> **REQUIREMENT**:
Start to finish, write out the entries exactly, leaving the pictures aside.

Dataset entries
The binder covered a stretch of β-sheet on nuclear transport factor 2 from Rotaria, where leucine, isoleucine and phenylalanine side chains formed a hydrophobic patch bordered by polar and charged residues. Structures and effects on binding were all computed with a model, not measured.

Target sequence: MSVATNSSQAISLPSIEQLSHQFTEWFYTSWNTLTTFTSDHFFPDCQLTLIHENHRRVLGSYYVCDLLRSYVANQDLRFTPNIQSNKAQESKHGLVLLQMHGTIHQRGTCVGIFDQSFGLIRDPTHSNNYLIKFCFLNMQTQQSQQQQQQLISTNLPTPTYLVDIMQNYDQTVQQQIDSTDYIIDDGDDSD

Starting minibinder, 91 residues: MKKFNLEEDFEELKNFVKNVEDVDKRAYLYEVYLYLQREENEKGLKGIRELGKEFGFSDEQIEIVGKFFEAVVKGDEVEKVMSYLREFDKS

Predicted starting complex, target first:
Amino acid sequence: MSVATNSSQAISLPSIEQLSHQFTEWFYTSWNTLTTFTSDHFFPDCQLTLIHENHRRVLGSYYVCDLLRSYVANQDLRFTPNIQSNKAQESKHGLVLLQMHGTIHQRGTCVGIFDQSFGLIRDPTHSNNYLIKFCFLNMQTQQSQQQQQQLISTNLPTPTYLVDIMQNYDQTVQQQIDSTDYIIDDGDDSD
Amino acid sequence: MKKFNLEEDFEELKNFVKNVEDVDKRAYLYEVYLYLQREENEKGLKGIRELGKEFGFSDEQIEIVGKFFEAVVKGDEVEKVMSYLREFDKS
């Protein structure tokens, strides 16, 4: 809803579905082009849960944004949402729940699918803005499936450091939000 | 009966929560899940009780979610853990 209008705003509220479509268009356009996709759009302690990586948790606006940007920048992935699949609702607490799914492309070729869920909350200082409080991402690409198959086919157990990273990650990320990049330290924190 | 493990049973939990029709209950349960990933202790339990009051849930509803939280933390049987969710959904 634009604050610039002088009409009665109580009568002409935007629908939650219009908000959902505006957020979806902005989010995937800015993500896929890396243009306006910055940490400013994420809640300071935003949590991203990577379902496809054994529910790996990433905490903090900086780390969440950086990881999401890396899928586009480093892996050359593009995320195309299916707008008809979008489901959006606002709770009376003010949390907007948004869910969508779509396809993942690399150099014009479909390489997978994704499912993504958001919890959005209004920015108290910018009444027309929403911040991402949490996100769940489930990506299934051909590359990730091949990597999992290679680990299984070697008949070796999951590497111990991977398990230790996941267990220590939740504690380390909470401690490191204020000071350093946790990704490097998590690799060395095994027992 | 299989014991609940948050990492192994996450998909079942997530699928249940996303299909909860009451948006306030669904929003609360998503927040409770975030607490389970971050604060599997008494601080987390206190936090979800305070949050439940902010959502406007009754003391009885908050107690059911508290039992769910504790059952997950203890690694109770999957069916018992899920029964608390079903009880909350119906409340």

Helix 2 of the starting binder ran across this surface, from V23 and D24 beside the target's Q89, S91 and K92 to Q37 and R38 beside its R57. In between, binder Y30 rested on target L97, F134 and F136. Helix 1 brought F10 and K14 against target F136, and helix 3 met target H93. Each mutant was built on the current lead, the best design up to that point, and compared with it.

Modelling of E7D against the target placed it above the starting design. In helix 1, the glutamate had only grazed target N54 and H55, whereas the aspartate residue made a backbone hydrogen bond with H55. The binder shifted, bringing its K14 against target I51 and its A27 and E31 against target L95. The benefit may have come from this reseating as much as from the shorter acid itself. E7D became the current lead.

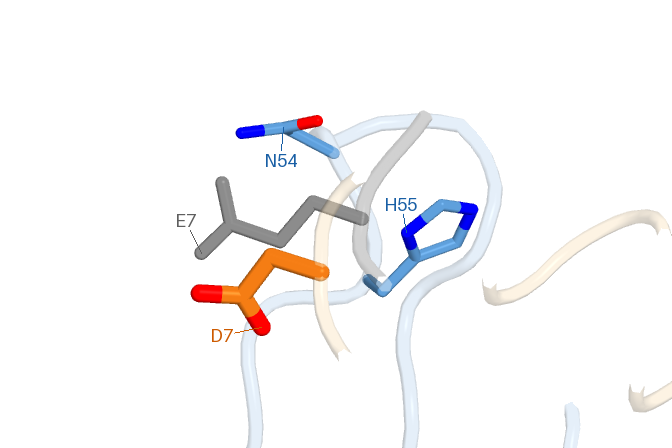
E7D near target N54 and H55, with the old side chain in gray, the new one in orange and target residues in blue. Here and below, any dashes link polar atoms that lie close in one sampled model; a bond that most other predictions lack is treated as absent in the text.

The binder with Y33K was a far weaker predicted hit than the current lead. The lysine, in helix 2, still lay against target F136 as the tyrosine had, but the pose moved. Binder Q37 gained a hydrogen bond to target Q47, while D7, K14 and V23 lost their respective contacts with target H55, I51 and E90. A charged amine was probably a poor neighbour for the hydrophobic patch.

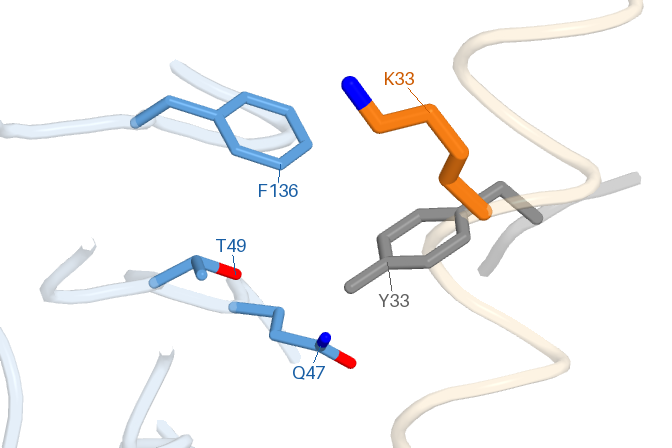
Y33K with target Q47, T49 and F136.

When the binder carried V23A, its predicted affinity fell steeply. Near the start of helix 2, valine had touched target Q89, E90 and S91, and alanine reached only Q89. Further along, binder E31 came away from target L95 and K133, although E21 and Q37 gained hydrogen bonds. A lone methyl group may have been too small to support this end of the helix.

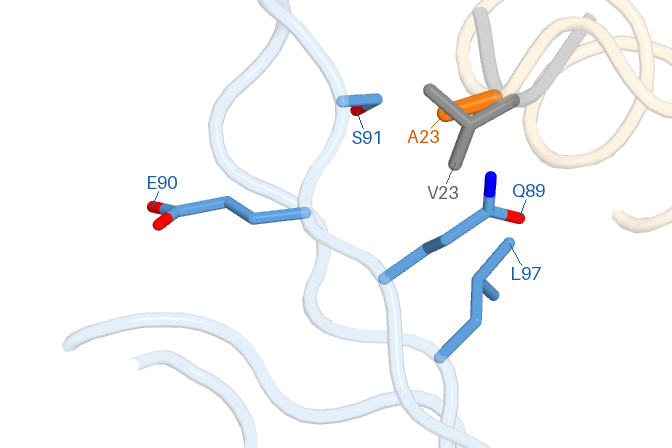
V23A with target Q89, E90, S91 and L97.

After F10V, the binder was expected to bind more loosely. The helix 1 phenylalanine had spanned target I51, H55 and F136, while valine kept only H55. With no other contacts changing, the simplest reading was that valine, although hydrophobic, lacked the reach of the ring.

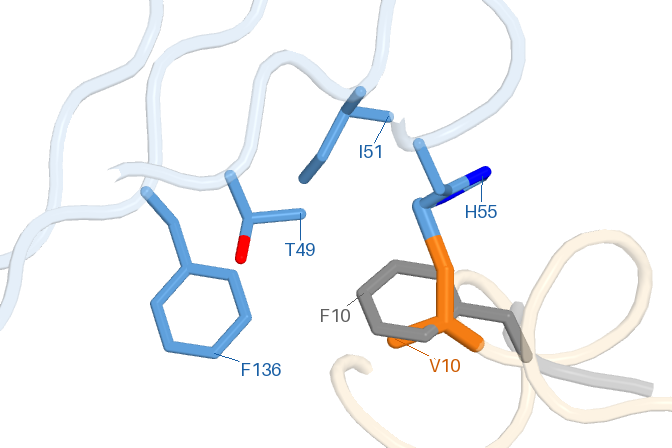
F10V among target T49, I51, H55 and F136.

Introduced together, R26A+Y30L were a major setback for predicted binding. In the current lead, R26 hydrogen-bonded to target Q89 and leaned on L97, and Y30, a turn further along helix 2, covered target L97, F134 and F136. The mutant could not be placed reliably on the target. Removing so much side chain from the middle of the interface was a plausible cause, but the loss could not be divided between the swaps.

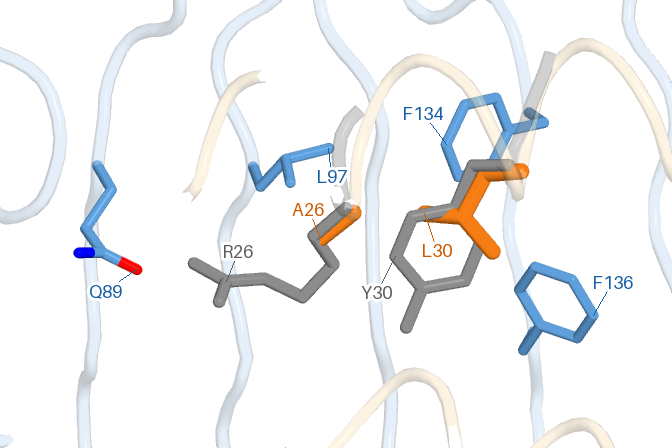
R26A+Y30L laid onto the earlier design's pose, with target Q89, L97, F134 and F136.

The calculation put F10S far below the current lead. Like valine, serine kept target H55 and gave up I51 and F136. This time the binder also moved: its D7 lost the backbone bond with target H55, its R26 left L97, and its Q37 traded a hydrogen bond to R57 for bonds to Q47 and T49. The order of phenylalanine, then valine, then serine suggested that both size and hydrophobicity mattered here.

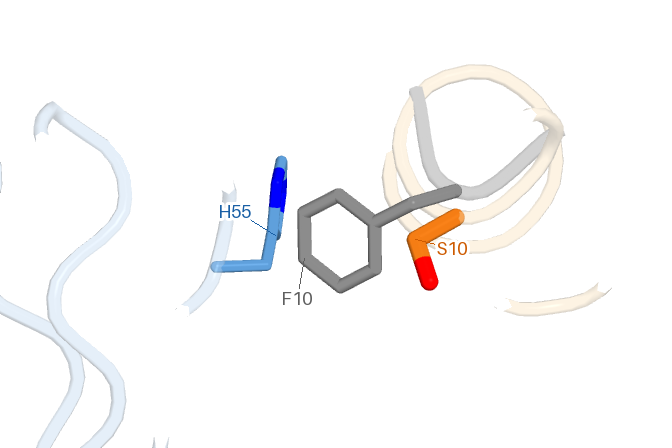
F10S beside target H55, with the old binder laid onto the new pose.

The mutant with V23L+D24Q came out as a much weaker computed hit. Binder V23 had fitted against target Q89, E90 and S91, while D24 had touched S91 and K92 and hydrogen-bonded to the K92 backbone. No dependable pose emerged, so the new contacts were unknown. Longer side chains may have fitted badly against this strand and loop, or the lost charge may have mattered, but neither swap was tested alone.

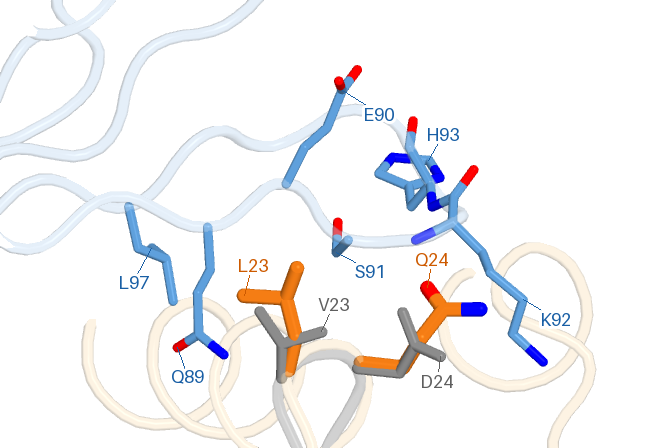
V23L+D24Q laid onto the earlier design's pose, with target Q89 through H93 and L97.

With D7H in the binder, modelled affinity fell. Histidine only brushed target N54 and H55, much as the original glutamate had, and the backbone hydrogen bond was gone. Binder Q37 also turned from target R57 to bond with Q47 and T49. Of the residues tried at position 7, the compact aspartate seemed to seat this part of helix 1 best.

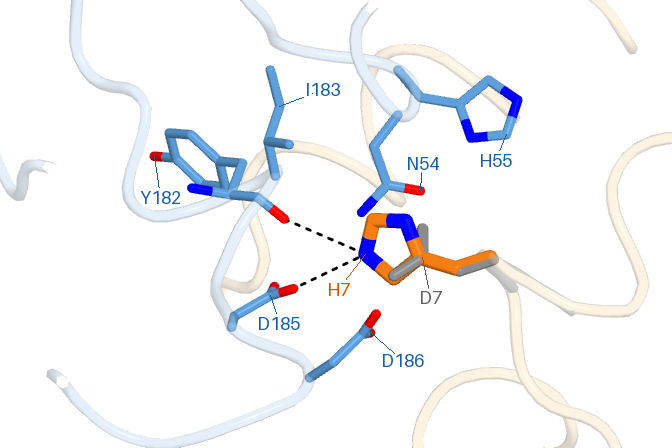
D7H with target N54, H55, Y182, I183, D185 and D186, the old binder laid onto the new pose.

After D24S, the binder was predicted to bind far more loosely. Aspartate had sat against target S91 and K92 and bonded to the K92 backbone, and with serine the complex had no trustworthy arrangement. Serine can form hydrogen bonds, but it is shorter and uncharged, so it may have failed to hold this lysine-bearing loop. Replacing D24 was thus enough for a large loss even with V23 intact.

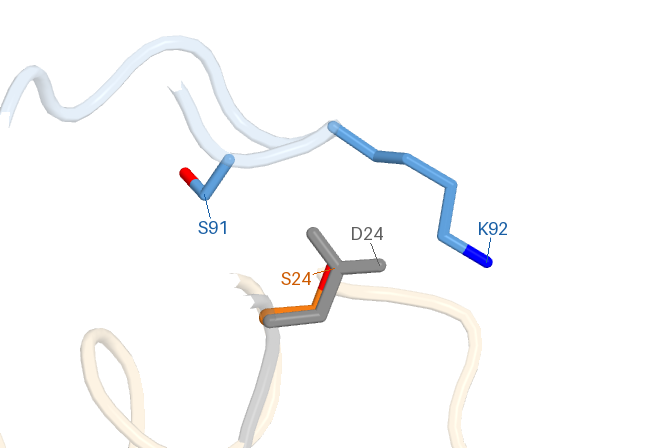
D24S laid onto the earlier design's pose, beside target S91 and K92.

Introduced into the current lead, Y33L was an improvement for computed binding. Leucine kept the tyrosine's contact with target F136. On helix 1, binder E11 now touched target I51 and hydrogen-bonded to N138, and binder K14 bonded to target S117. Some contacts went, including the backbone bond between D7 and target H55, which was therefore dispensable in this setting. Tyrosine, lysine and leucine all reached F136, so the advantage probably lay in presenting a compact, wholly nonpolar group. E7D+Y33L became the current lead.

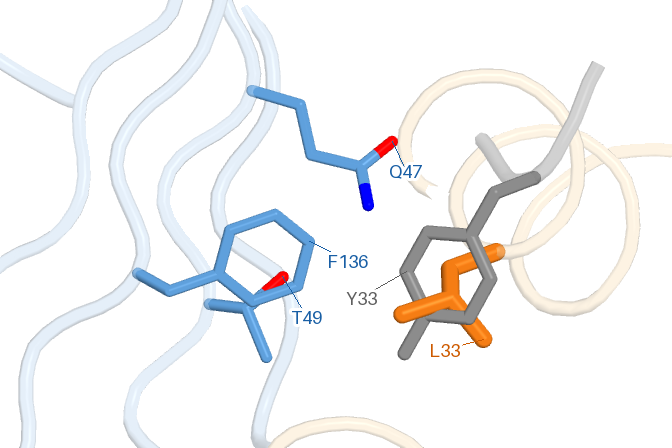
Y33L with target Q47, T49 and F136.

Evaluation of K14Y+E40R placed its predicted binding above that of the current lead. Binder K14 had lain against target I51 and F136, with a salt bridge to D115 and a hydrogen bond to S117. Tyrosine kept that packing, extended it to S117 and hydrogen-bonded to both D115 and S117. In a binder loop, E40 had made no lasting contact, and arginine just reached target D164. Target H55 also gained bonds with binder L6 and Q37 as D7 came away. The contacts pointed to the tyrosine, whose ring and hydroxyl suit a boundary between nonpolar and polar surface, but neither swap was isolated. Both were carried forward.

> **SOLUTION FOR THIS TASK**:
The binder covered a stretch of β-sheet on nuclear transport factor 2 from Rotaria, where leucine, isoleucine and phenylalanine side chains formed a hydrophobic patch bordered by polar and charged residues. Structures and effects on binding were all computed with a model, not measured.

Target sequence: MSVATNSSQAISLPSIEQLSHQFTEWFYTSWNTLTTFTSDHFFPDCQLTLIHENHRRVLGSYYVCDLLRSYVANQDLRFTPNIQSNKAQESKHGLVLLQMHGTIHQRGTCVGIFDQSFGLIRDPTHSNNYLIKFCFLNMQTQQSQQQQQQLISTNLPTPTYLVDIMQNYDQTVQQQIDSTDYIIDDGDDSD

Starting minibinder, 91 residues: MKKFNLEEDFEELKNFVKNVEDVDKRAYLYEVYLYLQREENEKGLKGIRELGKEFGFSDEQIEIVGKFFEAVVKGDEVEKVMSYLREFDKS

Predicted starting complex, target first:
Amino acid sequence: MSVATNSSQAISLPSIEQLSHQFTEWFYTSWNTLTTFTSDHFFPDCQLTLIHENHRRVLGSYYVCDLLRSYVANQDLRFTPNIQSNKAQESKHGLVLLQMHGTIHQRGTCVGIFDQSFGLIRDPTHSNNYLIKFCFLNMQTQQSQQQQQQLISTNLPTPTYLVDIMQNYDQTVQQQIDSTDYIIDDGDDSD
Amino acid sequence: MKKFNLEEDFEELKNFVKNVEDVDKRAYLYEVYLYLQREENEKGLKGIRELGKEFGFSDEQIEIVGKFFEAVVKGDEVEKVMSYLREFDKS
């Protein structure tokens, strides 16, 4: 809803579905082009849960944004949402729940699918803005499936450091939000 | 009966929560899940009780979610853990 209008705003509220479509268009356009996709759009302690990586948790606006940007920048992935699949609702607490799914492309070729869920909350200082409080991402690409198959086919157990990273990650990320990049330290924190 | 493990049973939990029709209950349960990933202790339990009051849930509803939280933390049987969710959904 634009604050610039002088009409009665109580009568002409935007629908939650219009908000959902505006957020979806902005989010995937800015993500896929890396243009306006910055940490400013994420809640300071935003949590991203990577379902496809054994529910790996990433905490903090900086780390969440950086990881999401890396899928586009480093892996050359593009995320195309299916707008008809979008489901959006606002709770009376003010949390907007948004869910969508779509396809993942690399150099014009479909390489997978994704499912993504958001919890959005209004920015108290910018009444027309929403911040991402949490996100769940489930990506299934051909590359990730091949990597999992290679680990299984070697008949070796999951590497111990991977398990230790996941267990220590939740504690380390909470401690490191204020000071350093946790990704490097998590690799060395095994027992 | 299989014991609940948050990492192994996450998909079942997530699928249940996303299909909860009451948006306030669904929003609360998503927040409770975030607490389970971050604060599997008494601080987390206190936090979800305070949050439940902010959502406007009754003391009885908050107690059911508290039992769910504790059952997950203890690694109770999957069916018992899920029964608390079903009880909350119906409340």

Helix 2 of the starting binder ran across this surface, from V23 and D24 beside the target's Q89, S91 and K92 to Q37 and R38 beside its R57. In between, binder Y30 rested on target L97, F134 and F136. Helix 1 brought F10 and K14 against target F136, and helix 3 met target H93. Each mutant was built on the current lead, the best design up to that point, and compared with it.

Modelling of E7D against the target placed it above the starting design. In helix 1, the glutamate had only grazed target N54 and H55, whereas the aspartate residue made a backbone hydrogen bond with H55. The binder shifted, bringing its K14 against target I51 and its A27 and E31 against target L95. The benefit may have come from this reseating as much as from the shorter acid itself. E7D became the current lead.

E7D near target N54 and H55, with the old side chain in gray, the new one in orange and target residues in blue. Here and below, any dashes link polar atoms that lie close in one sampled model; a bond that most other predictions lack is treated as absent in the text.

The binder with Y33K was a far weaker predicted hit than the current lead. The lysine, in helix 2, still lay against target F136 as the tyrosine had, but the pose moved. Binder Q37 gained a hydrogen bond to target Q47, while D7, K14 and V23 lost their respective contacts with target H55, I51 and E90. A charged amine was probably a poor neighbour for the hydrophobic patch.

Y33K with target Q47, T49 and F136.

When the binder carried V23A, its predicted affinity fell steeply. Near the start of helix 2, valine had touched target Q89, E90 and S91, and alanine reached only Q89. Further along, binder E31 came away from target L95 and K133, although E21 and Q37 gained hydrogen bonds. A lone methyl group may have been too small to support this end of the helix.

V23A with target Q89, E90, S91 and L97.

After F10V, the binder was expected to bind more loosely. The helix 1 phenylalanine had spanned target I51, H55 and F136, while valine kept only H55. With no other contacts changing, the simplest reading was that valine, although hydrophobic, lacked the reach of the ring.

F10V among target T49, I51, H55 and F136.

Introduced together, R26A+Y30L were a major setback for predicted binding. In the current lead, R26 hydrogen-bonded to target Q89 and leaned on L97, and Y30, a turn further along helix 2, covered target L97, F134 and F136. The mutant could not be placed reliably on the target. Removing so much side chain from the middle of the interface was a plausible cause, but the loss could not be divided between the swaps.

R26A+Y30L laid onto the earlier design's pose, with target Q89, L97, F134 and F136.

The calculation put F10S far below the current lead. Like valine, serine kept target H55 and gave up I51 and F136. This time the binder also moved: its D7 lost the backbone bond with target H55, its R26 left L97, and its Q37 traded a hydrogen bond to R57 for bonds to Q47 and T49. The order of phenylalanine, then valine, then serine suggested that both size and hydrophobicity mattered here.

F10S beside target H55, with the old binder laid onto the new pose.

The mutant with V23L+D24Q came out as a much weaker computed hit. Binder V23 had fitted against target Q89, E90 and S91, while D24 had touched S91 and K92 and hydrogen-bonded to the K92 backbone. No dependable pose emerged, so the new contacts were unknown. Longer side chains may have fitted badly against this strand and loop, or the lost charge may have mattered, but neither swap was tested alone.

V23L+D24Q laid onto the earlier design's pose, with target Q89 through H93 and L97.

With D7H in the binder, modelled affinity fell. Histidine only brushed target N54 and H55, much as the original glutamate had, and the backbone hydrogen bond was gone. Binder Q37 also turned from target R57 to bond with Q47 and T49. Of the residues tried at position 7, the compact aspartate seemed to seat this part of helix 1 best.

D7H with target N54, H55, Y182, I183, D185 and D186, the old binder laid onto the new pose.

After D24S, the binder was predicted to bind far more loosely. Aspartate had sat against target S91 and K92 and bonded to the K92 backbone, and with serine the complex had no trustworthy arrangement. Serine can form hydrogen bonds, but it is shorter and uncharged, so it may have failed to hold this lysine-bearing loop. Replacing D24 was thus enough for a large loss even with V23 intact.

D24S laid onto the earlier design's pose, beside target S91 and K92.

Introduced into the current lead, Y33L was an improvement for computed binding. Leucine kept the tyrosine's contact with target F136. On helix 1, binder E11 now touched target I51 and hydrogen-bonded to N138, and binder K14 bonded to target S117. Some contacts went, including the backbone bond between D7 and target H55, which was therefore dispensable in this setting. Tyrosine, lysine and leucine all reached F136, so the advantage probably lay in presenting a compact, wholly nonpolar group. E7D+Y33L became the current lead.

Y33L with target Q47, T49 and F136.

Evaluation of K14Y+E40R placed its predicted binding above that of the current lead. Binder K14 had lain against target I51 and F136, with a salt bridge to D115 and a hydrogen bond to S117. Tyrosine kept that packing, extended it to S117 and hydrogen-bonded to both D115 and S117. In a binder loop, E40 had made no lasting contact, and arginine just reached target D164. Target H55 also gained bonds with binder L6 and Q37 as D7 came away. The contacts pointed to the tyrosine, whose ring and hydroxyl suit a boundary between nonpolar and polar surface, but neither swap was isolated. Both were carried forward.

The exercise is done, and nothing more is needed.